### [TASK OBJECTIVE]
Starting with the first line below, reproduce each line exactly until you have included the one bearing "The target is".

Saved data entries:
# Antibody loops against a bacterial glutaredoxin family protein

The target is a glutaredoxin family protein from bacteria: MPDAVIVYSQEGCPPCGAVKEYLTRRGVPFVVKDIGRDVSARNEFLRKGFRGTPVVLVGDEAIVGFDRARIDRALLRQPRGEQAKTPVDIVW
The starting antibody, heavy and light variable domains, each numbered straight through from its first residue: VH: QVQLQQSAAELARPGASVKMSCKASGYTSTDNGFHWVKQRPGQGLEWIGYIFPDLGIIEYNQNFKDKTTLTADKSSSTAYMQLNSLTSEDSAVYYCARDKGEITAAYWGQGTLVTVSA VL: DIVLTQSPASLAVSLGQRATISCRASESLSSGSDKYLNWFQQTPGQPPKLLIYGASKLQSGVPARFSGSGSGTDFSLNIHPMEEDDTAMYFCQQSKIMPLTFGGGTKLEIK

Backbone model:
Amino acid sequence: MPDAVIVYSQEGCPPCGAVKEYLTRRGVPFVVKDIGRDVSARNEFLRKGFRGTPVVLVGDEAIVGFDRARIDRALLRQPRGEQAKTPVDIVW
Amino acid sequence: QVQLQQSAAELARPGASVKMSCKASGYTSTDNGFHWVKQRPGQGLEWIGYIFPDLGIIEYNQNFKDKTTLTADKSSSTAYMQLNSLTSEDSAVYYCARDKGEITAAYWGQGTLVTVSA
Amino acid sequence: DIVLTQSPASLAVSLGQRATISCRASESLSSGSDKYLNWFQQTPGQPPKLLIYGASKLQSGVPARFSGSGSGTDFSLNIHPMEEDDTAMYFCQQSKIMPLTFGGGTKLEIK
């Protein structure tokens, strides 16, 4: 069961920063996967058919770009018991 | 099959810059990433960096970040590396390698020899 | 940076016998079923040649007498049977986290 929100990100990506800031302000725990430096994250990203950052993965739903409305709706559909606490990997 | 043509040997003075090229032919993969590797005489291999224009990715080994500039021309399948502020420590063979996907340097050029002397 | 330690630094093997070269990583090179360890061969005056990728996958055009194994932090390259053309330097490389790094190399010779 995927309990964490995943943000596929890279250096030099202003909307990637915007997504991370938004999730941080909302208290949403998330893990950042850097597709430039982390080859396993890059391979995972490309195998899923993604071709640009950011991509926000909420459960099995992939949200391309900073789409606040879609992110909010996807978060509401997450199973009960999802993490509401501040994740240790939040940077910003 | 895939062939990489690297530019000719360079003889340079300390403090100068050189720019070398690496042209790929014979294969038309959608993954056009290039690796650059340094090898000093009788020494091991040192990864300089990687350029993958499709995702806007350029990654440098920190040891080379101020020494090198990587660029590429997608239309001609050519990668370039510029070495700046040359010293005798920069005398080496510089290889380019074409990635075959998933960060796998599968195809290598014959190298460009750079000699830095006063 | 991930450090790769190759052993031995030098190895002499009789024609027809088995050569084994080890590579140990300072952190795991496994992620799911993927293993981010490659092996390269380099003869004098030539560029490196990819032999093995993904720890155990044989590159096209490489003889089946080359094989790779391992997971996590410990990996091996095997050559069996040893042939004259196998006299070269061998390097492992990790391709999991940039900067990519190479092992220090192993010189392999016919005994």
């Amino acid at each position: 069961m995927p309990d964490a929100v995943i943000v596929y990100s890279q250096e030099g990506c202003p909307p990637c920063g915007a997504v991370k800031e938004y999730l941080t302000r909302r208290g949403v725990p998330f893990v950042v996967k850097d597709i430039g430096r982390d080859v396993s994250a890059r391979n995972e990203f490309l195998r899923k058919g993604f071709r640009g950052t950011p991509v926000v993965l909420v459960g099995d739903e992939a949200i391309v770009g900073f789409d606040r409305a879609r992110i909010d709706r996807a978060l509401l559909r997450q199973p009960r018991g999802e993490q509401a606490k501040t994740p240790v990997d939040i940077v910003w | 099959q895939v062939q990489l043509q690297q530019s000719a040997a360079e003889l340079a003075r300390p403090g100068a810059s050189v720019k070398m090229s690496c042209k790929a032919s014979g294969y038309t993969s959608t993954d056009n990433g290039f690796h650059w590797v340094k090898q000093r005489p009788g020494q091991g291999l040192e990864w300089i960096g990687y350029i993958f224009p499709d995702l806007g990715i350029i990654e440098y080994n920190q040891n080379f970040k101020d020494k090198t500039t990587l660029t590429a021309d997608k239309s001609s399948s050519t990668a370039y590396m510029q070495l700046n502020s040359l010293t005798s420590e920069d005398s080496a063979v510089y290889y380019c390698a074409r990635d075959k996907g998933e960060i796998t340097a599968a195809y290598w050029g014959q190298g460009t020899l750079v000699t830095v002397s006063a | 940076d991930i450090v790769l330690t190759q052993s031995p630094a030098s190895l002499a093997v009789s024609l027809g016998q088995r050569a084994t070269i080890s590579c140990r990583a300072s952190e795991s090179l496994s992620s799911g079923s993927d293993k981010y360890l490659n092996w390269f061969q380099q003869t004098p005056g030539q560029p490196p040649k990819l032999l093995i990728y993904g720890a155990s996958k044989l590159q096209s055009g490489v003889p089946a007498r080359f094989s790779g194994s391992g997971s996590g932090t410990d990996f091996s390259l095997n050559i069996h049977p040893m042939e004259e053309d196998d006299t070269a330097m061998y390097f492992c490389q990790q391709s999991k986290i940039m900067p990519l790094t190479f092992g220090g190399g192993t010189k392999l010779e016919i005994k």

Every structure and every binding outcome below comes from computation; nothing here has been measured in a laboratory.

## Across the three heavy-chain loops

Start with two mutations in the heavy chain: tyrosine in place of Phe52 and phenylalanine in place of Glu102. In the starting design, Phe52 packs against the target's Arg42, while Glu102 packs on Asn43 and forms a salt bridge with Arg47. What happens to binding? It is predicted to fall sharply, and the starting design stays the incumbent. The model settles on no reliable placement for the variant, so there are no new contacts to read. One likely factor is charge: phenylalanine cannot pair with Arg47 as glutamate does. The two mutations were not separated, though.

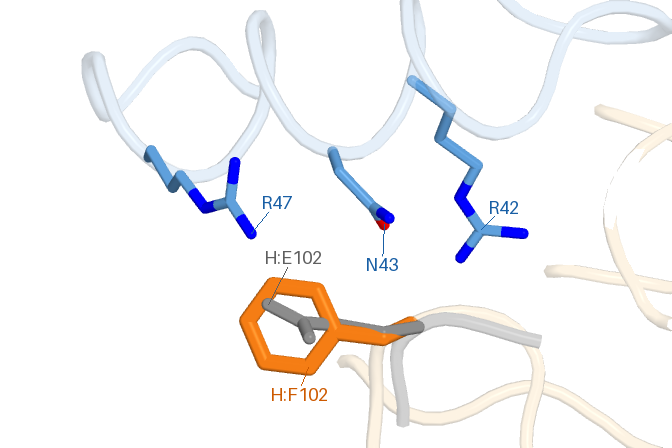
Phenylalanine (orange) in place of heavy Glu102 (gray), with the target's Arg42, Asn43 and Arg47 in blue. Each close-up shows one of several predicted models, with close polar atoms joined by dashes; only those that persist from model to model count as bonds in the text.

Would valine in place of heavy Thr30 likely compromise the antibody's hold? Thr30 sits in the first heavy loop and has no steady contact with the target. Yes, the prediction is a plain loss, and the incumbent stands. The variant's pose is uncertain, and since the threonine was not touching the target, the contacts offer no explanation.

### [REPLY]
# Antibody loops against a bacterial glutaredoxin family protein

The target is a glutaredoxin family protein from bacteria: MPDAVIVYSQEGCPPCGAVKEYLTRRGVPFVVKDIGRDVSARNEFLRKGFRGTPVVLVGDEAIVGFDRARIDRALLRQPRGEQAKTPVDIVW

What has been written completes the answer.